К воинам отцовской дружины — и к северным хирдманам, и к славянским кметям — Елисава относилась дружелюбно, унаследовав эту привычку от матери. Ведь эти люди были вокруг нее всегда, с самого рождения, и она привыкла к ним почти так же, как к своим нянькам и прислужницам. «Мои игрушки» и «наша дружина» с самого младенчества были для Елисавы одинаково знакомыми понятиями. «Вот это — наши стены!» — говорила ей мать, показывая на мужчин с мечами. Они всегда находились где-то рядом: стояли в сенях, сидели в гриднице, толпились во дворе, сопровождали во время прогулок и поездок. Отделяли от толпы, грязноватой, блекло одетой, крикливой, зачастую — недобро настроенной. Делали ее, Ярославну, тем, кем она была, создавали ее отличие от босоногих девок, одетых в единственную рубашку. Иной раз они тоже сердились, кричали, чего-то требовали от отца, буянили на пирах, дрались между собой и казались опасными, но потом всегда успокаивались. Князья были нужны им не меньше, чем они были нужны князьям, и Елисава знала: как она видит в них свою защиту и опору, так и они видят в ней источник своего благополучия. Подрастая, княжна чуть-чуть заигрывала с ними, пробовала на них свое искусство быть женщиной и понимала, что для этих парней, которым едва ли когда-нибудь случится завести семью, она — прекрасная дева из сказаний, царская дочь в башмачках из чистого золота, недостижимая мечта, скрашивающая порой скучноватую жизнь.
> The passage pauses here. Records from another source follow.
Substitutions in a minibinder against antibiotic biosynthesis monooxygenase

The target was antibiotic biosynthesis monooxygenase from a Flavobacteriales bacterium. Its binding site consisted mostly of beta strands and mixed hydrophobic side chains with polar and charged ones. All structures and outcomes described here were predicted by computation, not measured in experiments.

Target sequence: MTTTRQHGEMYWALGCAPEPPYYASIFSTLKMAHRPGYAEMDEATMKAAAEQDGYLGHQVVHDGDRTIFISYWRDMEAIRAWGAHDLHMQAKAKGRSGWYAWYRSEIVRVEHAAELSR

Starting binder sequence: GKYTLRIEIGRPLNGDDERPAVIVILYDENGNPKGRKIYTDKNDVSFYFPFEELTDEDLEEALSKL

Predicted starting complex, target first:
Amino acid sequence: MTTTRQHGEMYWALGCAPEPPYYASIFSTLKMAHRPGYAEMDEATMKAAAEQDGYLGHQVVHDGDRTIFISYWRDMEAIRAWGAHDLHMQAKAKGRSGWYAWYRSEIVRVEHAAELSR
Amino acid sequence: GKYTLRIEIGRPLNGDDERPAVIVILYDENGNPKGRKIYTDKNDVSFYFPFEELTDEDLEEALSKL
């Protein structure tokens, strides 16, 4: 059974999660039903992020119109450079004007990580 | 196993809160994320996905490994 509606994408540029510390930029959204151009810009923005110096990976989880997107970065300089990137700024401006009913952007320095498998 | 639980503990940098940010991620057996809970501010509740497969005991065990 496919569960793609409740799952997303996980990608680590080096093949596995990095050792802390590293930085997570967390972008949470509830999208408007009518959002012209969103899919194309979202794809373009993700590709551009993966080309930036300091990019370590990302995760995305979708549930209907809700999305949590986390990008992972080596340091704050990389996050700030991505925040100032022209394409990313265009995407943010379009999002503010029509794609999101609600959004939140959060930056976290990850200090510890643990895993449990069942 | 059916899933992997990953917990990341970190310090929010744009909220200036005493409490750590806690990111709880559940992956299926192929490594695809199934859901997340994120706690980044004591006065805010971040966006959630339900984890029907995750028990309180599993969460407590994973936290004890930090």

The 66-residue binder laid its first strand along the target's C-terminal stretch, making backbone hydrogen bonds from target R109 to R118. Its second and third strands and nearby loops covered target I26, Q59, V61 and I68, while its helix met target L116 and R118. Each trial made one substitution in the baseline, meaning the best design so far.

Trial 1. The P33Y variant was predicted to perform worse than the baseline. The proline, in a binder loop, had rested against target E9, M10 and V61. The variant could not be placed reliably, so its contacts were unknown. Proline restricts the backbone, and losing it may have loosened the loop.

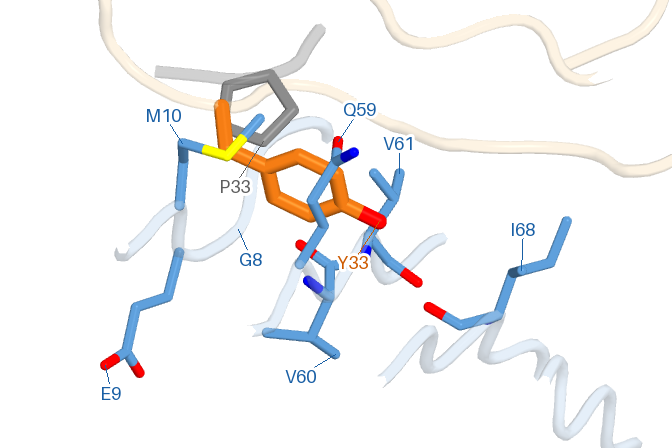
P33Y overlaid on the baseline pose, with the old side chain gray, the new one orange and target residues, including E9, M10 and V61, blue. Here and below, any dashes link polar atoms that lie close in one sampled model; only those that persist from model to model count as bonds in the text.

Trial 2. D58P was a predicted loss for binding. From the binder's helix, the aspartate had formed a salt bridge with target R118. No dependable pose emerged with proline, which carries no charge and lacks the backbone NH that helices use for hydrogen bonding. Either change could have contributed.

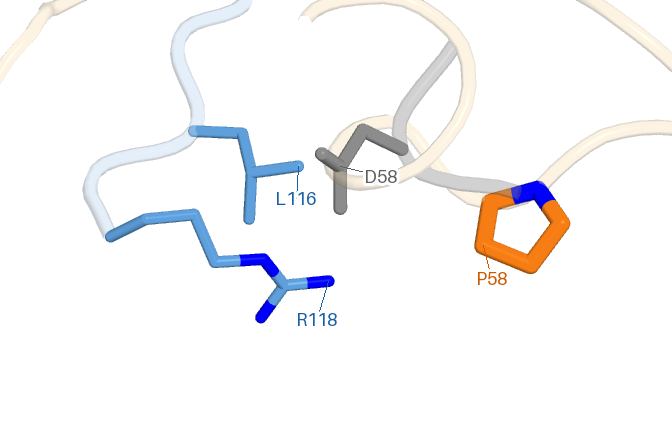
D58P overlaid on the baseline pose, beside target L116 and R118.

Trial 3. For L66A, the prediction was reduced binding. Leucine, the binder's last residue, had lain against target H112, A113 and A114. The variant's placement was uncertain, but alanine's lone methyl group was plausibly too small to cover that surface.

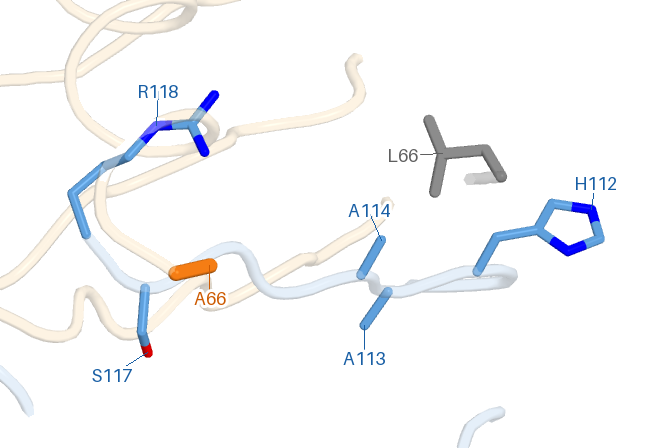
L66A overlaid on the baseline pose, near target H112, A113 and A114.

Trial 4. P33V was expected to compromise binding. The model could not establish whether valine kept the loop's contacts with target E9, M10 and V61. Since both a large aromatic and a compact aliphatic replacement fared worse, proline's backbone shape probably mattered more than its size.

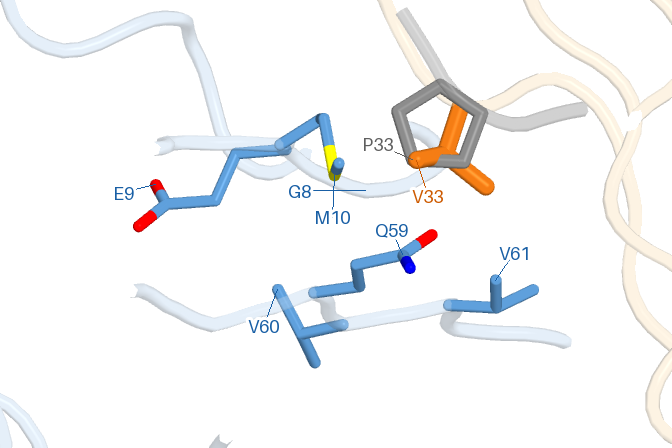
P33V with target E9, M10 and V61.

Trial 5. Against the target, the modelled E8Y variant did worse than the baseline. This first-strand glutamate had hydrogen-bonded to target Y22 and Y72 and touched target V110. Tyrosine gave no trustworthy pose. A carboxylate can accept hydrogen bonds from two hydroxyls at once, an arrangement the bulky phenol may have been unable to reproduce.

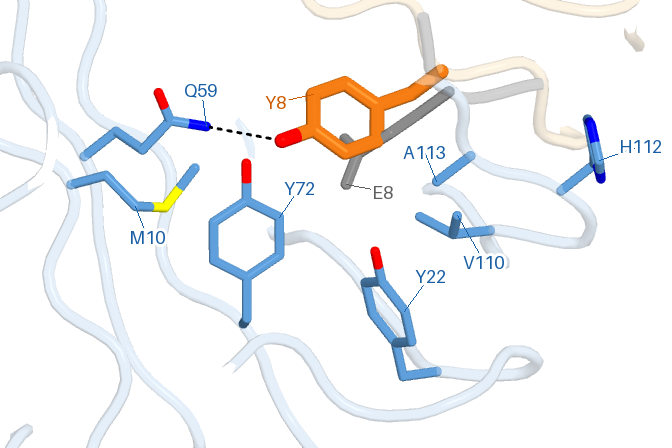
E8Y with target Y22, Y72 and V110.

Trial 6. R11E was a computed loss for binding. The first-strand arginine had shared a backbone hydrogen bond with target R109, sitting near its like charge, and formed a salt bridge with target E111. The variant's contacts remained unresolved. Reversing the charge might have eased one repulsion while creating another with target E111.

Ей было известно, что в действительности жизнь удалых молодцев с роскошными воинскими поясами далеко не так красива, как в хвалебных песнях или сказаниях. Выбитые зубы, негнущиеся пальцы, скособоченные носы, уродливые шрамы, опухшие от пива и браги лица, незаживающая язва на тыльной стороне левой кисти — от щита. А еще — стойкий запах дружинного дома, обиталища множества одиноких мужчин; их словечки, которых Елисава якобы не знала, и байки о невероятных приключениях и великих подвигах; ссоры из-за женщин и клятвы верности друг другу до последнего, до тех четырех локтей земли, где их, в конце концов, зароют, — как правило, очень далеко от тех мест, где они родились. Иногда кто-то из них погибал. Появлялись новые — молодые неумелые парни. Иные из них тоже погибали, не успев ничему научиться. А если кто-то вспоминал о том, что было двадцать лет назад, на него смотрели как на внезапно проснувшуюся вещую вёльву. Некоторые из воинов знали, казалось, всего три-четыре слова, и то бранных, но вполне обходились ими; другие, пообтесавшись при дворах разных государей, побывавшие за далекими морями, в странах, о которых только в Библии и сказано, могли удивить обширностью знаний и красноречием. Одни происходили из знатных воинских родов, другие, родившиеся после посещения княжьей дружиной какого-нибудь погоста или села, вообще не знали отца и были в семилетнем возрасте отправлены в дружину, которая и поспособствовала их появлению на свет. С десяток таких мальчишек вечно носилось с дикими воплями по двору перед дружинным домом, размахивая деревянными мечами, а пара бывалых дядек присматривала за ними, вспоминая меж собой дела далекой молодости.